Posty

Cauldron

He'd step into every fairytale unafraid of any creature we could meet or met before the ending came I followed him tiptoing around stepmothers' cruelties, looking into the lakes and caves for the answers we craved Locked in the kitchen, washing clothes, knitting, singing foreign songs she was unavoidable,  holding in her hand an estuary of every river of all distant lands as well as the one flowing  near the house where the three of us dwelled I saw her once carrying a couldron from somewhere She dragged it home, then spent her days cooking food  we couldn't help eating    to the final crumb She'd look at us  with her starry eyes as we left empty plates on the table and walked away ever hungry for stories she  could never  tell

Fe

Ferrum Fregata Fragrance Fumes Fur Further Fear Fierceness Fire Firenza Fraction Floor Falcon Focus Foetus Fate Fatigue Fatal Fading Fare  Farewell Funeral Fermata Feet Freedom Fruit Female Flow Fortress Forte Fusion Family Fairytale Fabrics Factory Father Feather Figure Form Fish Fir tree

New Moon

One month apart from Earth, on your way to god-knows-where are you lost or fine? I'm still here, searching  for a trace of your voice,  for the sound of your sigh When I'm spent, and about to resign, out of the blue the new moon, a shy toy on the dark blue fir tree of the sky reminds me  of you and all the Christmases we bent over the food Mother prepared, and that you always, always wished  me well

Sensations

Towards the end of his days my father's skin felt silky  like a seal's hide  his white hair soft like honey  mixed with snow his hands - the universe of gentleness and love all around

Opening

Opening one's eyes one can see simplicity of things:  the grain, the bench, the bread, one's  father's head  bent over  the book of prayers disguised as  maths pages of bees flying around one's father's bed when there's no one in one's father's room

Raspberries

Under the lids of my eyes he is alive, picking red pieces of fruit from between green waves of leaves, his fingers cautious of the thorns.
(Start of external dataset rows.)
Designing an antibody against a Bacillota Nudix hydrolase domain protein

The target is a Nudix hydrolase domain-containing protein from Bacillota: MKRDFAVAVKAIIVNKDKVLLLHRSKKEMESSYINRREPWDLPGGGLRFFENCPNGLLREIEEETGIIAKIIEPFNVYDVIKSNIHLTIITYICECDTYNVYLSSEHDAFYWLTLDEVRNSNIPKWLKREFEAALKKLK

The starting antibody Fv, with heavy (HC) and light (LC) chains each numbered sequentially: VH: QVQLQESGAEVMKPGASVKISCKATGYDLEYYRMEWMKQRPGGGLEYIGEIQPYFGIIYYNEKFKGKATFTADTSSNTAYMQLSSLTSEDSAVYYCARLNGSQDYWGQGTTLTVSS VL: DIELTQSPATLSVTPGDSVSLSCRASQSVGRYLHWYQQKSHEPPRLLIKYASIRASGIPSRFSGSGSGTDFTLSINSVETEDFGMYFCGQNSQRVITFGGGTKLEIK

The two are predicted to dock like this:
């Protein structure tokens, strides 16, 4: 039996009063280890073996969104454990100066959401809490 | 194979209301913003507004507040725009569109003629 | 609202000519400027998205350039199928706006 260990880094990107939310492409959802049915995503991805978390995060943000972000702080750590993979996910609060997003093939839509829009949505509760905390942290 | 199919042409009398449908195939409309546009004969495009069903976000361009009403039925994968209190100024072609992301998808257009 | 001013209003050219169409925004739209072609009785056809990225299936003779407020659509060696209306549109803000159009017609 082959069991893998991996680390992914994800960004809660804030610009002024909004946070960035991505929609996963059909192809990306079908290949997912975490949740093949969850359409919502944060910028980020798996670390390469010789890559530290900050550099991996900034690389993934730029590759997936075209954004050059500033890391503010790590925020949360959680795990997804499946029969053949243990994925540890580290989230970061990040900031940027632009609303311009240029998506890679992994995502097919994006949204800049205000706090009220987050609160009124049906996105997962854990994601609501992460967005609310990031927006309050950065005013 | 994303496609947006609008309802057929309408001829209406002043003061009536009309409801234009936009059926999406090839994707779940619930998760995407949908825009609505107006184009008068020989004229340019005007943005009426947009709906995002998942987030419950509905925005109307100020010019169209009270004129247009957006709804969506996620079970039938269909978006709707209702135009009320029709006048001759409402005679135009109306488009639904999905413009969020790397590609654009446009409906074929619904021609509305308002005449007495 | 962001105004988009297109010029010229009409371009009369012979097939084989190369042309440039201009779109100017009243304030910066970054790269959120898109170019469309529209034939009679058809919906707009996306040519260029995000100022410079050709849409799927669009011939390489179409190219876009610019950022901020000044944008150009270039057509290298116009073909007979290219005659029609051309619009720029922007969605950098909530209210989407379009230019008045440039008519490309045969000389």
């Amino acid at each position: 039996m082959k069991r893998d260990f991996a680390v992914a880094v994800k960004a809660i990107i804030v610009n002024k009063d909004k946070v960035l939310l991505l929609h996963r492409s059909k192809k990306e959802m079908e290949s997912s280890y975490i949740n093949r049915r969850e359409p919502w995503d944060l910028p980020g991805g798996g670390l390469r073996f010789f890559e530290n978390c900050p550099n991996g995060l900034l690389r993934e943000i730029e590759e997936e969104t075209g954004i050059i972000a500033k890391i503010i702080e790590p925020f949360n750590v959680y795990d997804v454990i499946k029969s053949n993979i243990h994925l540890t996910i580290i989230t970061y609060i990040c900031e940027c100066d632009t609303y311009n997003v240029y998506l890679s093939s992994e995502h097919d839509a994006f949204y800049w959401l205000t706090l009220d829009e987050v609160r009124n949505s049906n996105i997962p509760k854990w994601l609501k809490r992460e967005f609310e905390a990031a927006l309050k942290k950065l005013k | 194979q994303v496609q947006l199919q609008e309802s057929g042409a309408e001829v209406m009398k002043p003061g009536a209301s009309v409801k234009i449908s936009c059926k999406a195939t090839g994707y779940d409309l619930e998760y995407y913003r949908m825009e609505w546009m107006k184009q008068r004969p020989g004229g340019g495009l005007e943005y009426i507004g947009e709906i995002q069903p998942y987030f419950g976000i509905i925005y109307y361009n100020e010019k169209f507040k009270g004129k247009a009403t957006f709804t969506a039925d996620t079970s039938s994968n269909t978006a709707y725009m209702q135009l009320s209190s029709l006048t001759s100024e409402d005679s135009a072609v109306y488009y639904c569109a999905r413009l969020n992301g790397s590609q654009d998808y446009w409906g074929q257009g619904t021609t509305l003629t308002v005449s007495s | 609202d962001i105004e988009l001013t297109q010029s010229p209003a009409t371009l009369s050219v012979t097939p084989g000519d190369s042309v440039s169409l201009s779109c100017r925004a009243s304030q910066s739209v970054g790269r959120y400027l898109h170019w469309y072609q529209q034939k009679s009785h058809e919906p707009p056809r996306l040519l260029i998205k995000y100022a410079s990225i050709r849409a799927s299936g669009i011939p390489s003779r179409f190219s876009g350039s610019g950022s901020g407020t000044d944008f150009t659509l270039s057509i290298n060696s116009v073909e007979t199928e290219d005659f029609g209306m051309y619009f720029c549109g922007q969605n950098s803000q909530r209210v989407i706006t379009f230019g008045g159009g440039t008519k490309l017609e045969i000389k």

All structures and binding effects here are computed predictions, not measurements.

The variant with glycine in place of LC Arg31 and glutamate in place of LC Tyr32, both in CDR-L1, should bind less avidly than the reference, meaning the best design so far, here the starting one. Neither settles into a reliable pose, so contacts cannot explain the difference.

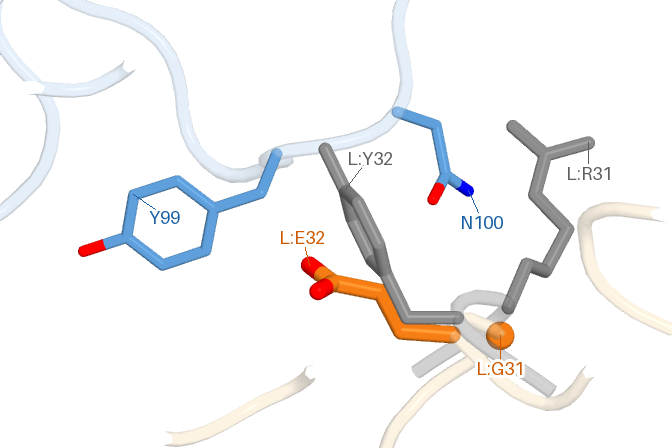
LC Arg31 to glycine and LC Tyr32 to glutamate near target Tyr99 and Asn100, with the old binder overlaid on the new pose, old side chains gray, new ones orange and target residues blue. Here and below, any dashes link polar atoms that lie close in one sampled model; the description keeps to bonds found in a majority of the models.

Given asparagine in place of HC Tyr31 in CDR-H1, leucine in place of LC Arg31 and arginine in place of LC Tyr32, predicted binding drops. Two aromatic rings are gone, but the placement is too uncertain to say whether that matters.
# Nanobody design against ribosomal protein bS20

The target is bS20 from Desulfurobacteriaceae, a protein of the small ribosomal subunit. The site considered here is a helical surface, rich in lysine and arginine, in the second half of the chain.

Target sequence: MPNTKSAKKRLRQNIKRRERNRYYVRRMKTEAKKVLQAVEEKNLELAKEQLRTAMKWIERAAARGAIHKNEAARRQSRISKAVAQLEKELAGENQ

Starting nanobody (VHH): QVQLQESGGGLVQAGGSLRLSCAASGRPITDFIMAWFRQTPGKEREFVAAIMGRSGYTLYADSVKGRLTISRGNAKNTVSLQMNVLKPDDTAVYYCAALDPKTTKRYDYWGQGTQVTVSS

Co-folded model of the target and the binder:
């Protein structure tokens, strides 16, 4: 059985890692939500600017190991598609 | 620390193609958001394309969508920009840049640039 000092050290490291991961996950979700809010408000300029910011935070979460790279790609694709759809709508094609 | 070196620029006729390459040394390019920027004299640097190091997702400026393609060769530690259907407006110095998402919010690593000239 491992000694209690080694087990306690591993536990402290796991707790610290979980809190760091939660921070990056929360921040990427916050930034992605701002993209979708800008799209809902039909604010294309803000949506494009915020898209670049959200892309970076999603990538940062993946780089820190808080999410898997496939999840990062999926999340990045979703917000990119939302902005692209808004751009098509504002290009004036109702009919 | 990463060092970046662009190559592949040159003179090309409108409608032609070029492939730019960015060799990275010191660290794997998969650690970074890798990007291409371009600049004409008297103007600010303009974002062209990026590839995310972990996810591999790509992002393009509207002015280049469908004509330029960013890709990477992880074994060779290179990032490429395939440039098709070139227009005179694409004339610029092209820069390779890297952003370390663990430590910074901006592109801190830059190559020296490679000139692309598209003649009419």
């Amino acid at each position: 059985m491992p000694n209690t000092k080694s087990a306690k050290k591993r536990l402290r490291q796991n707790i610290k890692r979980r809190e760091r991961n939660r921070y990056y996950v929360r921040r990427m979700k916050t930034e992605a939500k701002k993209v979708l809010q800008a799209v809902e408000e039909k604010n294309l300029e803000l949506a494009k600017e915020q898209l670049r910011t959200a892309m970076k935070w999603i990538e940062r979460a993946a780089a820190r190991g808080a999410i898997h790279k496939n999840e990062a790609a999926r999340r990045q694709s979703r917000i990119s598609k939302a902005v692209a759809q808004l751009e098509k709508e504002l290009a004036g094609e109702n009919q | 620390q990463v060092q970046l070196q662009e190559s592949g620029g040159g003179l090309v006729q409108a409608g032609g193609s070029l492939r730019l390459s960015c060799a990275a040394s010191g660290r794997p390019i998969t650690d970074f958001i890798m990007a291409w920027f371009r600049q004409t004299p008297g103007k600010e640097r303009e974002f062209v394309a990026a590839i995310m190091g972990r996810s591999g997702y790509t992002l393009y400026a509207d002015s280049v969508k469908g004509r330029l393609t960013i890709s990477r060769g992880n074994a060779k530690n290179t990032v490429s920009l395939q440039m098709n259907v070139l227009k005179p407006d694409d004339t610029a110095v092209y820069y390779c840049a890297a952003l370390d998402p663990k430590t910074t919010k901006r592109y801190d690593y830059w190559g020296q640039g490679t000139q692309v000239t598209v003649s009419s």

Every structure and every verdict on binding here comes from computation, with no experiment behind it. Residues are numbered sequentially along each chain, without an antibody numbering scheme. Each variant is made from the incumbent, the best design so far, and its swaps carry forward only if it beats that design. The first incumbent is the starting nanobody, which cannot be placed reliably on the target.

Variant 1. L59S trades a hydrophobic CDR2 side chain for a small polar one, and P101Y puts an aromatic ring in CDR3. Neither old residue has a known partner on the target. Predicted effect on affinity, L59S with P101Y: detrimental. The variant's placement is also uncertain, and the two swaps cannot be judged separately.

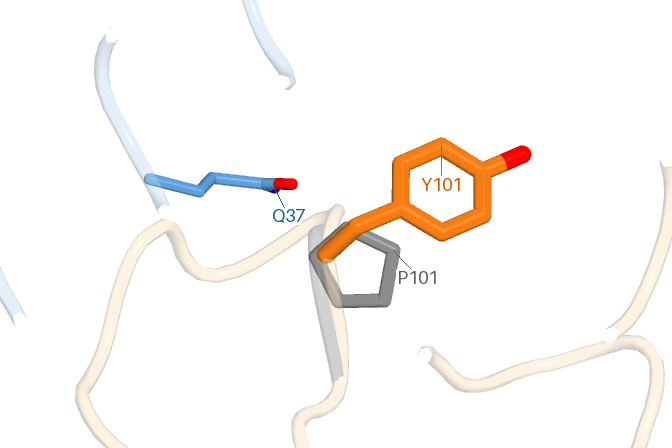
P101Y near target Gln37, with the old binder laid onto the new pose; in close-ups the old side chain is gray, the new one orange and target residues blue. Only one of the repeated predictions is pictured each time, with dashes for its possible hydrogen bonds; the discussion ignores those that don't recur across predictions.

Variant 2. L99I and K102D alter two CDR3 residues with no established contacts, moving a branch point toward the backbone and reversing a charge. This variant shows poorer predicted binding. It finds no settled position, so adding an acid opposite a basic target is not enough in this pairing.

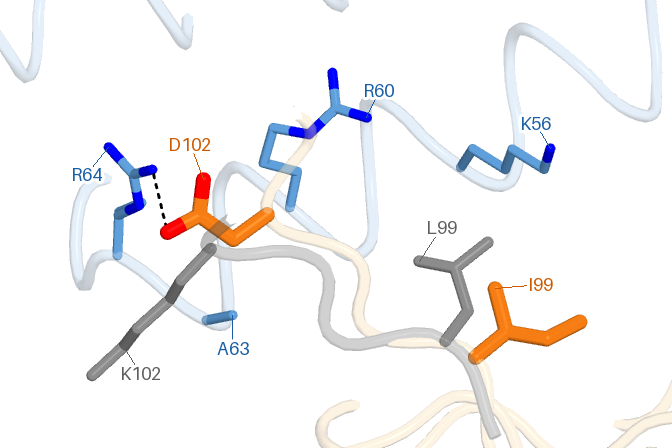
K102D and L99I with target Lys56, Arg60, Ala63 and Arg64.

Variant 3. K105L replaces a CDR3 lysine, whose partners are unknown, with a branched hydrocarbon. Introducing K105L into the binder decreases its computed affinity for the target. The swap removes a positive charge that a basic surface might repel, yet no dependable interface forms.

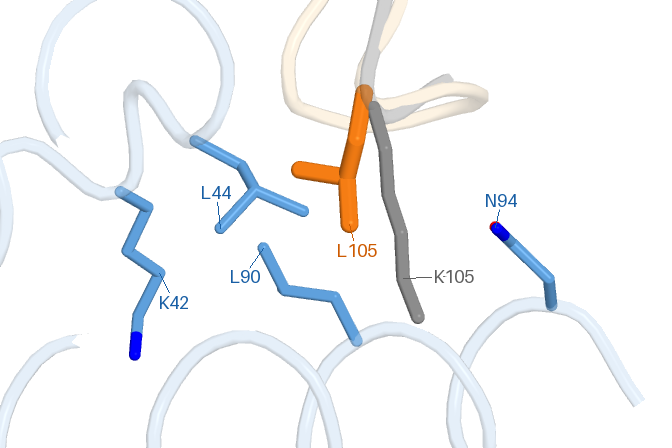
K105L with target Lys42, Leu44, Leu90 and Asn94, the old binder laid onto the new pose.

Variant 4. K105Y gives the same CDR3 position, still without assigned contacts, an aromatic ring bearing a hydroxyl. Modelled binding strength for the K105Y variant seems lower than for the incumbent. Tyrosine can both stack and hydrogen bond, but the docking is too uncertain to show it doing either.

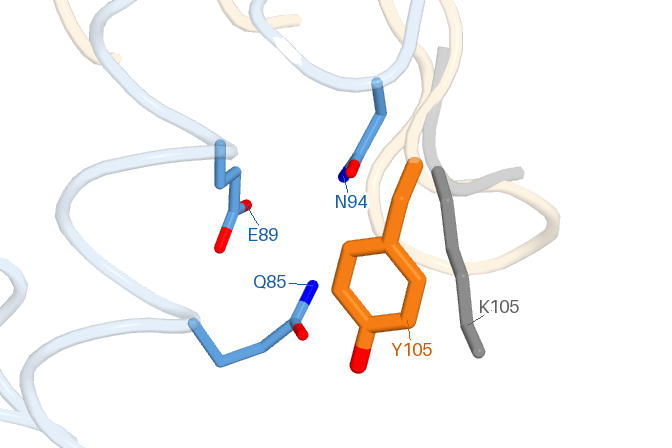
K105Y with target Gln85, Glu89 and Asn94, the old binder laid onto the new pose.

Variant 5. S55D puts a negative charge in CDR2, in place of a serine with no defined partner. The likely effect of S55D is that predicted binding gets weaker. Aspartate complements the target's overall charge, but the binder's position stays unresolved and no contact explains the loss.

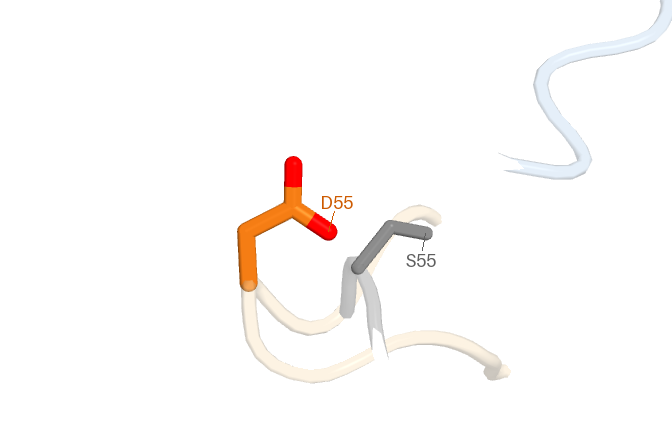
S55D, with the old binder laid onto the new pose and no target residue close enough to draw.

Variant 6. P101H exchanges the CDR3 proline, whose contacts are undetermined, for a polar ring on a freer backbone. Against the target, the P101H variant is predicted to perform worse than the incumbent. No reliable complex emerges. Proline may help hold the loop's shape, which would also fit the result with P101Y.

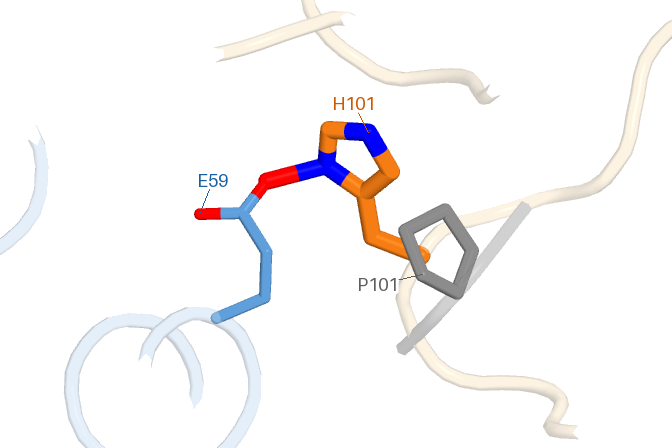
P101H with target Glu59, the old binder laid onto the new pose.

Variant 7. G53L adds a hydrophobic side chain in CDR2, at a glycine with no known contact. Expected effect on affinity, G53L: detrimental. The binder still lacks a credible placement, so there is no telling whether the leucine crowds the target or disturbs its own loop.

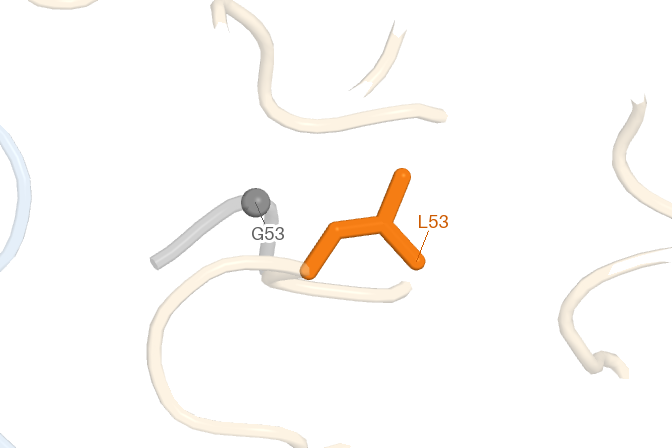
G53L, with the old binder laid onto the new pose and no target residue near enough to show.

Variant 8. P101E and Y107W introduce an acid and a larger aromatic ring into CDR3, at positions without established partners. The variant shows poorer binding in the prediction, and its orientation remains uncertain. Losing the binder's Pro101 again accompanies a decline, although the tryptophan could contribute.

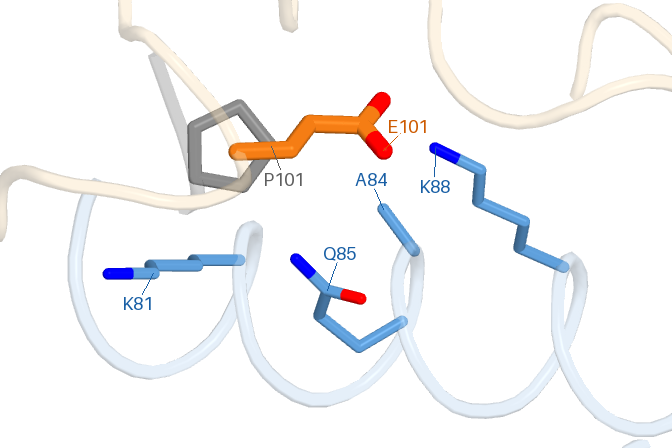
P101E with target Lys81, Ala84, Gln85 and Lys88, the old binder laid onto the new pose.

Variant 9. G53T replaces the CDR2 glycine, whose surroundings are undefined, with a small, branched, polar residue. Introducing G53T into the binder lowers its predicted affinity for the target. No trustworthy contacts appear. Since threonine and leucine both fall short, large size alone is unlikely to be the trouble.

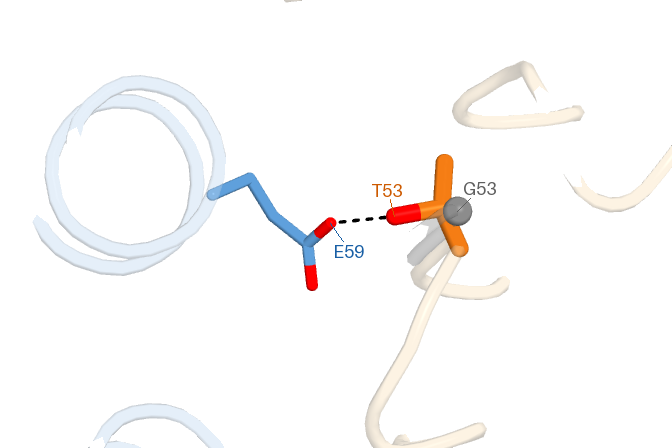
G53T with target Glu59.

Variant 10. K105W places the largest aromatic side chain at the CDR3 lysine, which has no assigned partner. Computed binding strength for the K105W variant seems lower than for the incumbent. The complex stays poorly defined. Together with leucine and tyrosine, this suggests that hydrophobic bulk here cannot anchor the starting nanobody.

I know the shapes of his fingernails, the blazing sun at noon, the buzzing of the wings of holy insects, I can recite his movements, slow and regular, his ears, his face, his worries and his fears, the love that carries each of us the way he carries raspberries and brings them home

Conversation

As you're at the other side is it the doubt I recognise growing between the trees, between the shades of us? Or is it just the rhythm of my heart that says to me something I cannot comprehend as yet? The garden does, you say.